USACO Section 3.3 Home on the Range（dp）

Home on the Range

Farmer John grazes his cows on a large, square field N (2 <= N <= 250) miles on a side (because, for some reason, his cows will only graze on precisely square land segments). Regrettably, the cows have ravaged some of the land (always in 1 mile square increments). FJ needs to map the remaining squares (at least 2x2 on a side) on which his cows can graze (in these larger squares, no 1x1 mile segments are ravaged).

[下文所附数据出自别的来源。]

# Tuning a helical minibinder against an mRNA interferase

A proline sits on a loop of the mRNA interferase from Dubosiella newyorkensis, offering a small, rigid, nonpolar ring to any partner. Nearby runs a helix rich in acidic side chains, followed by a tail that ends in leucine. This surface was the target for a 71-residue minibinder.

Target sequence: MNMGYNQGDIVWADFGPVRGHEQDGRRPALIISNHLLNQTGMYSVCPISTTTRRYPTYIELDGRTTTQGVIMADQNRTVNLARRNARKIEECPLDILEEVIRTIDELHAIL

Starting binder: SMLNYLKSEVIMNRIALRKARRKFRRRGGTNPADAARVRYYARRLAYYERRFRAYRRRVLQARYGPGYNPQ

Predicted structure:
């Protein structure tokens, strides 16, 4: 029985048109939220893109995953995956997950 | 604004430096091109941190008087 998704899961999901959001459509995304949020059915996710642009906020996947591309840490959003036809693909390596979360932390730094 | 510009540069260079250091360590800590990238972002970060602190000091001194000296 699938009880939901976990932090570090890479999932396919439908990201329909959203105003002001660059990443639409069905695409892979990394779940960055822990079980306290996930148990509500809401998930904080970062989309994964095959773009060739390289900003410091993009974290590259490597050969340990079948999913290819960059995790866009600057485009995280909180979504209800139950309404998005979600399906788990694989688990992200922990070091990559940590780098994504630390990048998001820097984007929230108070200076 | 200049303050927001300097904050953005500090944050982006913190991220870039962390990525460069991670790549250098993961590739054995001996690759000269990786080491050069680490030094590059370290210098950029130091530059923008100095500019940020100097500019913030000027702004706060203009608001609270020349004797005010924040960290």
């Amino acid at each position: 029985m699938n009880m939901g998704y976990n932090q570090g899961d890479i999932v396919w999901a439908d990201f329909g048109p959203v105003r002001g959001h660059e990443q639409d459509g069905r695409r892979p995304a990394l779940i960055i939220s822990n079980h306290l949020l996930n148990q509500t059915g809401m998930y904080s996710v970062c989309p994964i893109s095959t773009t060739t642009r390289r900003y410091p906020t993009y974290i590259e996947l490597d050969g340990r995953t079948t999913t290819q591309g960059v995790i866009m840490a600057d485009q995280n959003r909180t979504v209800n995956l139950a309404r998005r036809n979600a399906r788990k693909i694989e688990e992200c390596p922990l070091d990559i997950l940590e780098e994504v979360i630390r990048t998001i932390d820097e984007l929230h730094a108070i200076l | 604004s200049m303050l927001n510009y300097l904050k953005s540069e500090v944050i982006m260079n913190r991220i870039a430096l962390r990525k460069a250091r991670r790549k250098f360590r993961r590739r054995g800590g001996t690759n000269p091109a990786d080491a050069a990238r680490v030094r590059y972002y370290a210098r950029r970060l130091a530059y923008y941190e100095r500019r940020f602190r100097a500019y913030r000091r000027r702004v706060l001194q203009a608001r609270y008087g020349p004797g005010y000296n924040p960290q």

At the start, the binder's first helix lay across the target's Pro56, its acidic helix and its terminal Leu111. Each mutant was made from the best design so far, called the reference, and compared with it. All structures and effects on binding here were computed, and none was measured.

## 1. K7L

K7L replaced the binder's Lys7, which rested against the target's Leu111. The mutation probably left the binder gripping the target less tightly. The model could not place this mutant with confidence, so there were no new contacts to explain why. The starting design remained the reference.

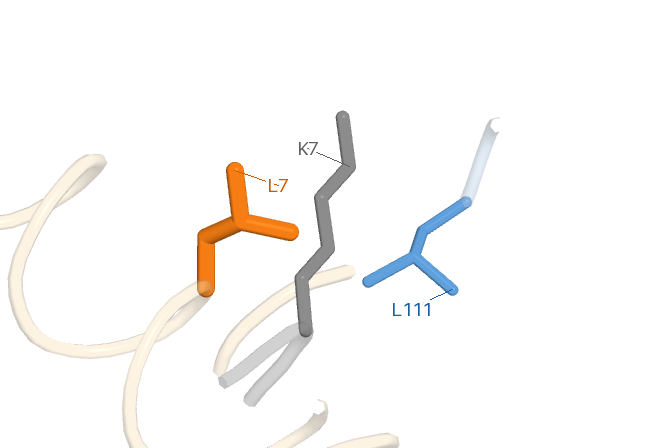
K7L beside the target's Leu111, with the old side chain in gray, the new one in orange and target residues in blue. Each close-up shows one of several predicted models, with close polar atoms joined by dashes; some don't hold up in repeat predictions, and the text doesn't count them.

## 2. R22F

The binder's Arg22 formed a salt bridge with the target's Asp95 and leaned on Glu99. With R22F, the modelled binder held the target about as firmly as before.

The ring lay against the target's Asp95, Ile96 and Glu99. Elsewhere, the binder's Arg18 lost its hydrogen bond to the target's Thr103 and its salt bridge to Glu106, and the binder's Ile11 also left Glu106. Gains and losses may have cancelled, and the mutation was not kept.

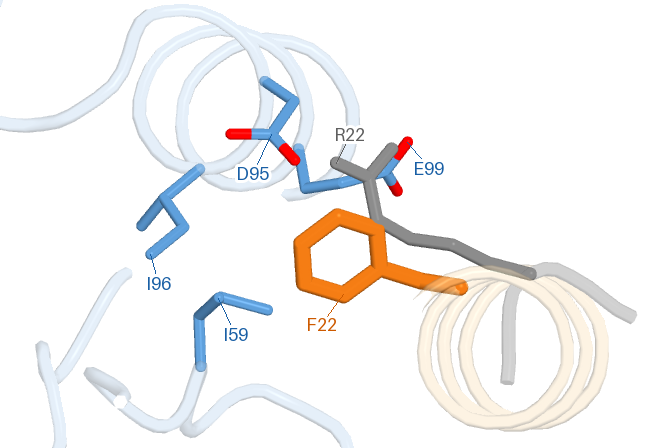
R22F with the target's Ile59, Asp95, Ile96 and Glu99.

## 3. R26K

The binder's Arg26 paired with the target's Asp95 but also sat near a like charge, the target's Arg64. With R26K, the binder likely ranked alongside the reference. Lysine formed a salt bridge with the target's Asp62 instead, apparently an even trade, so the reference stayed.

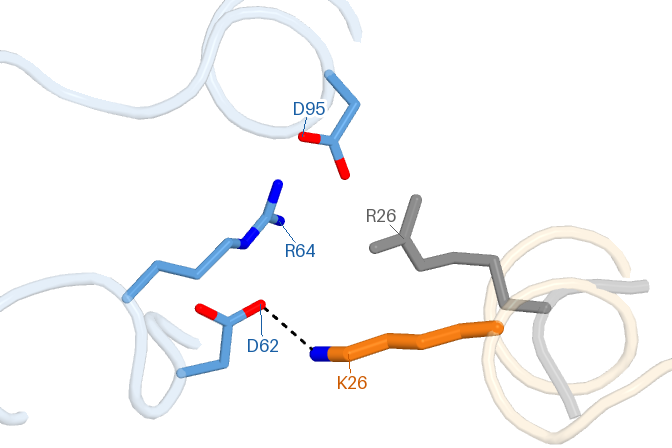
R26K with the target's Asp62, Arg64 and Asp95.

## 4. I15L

Your task is to count up all the various square grazing areas within the supplied dataset and report the number of square grazing areas (of sizes >= 2x2) remaining. Of course, grazing areas may overlap for purposes of this report.

PROGRAM NAME: range

INPUT FORMAT

Line 1:	N, the number of miles on each side of the field.
Line 2..N+1:	N characters with no spaces. 0 represents "ravaged for that block; 1 represents "ready to eat".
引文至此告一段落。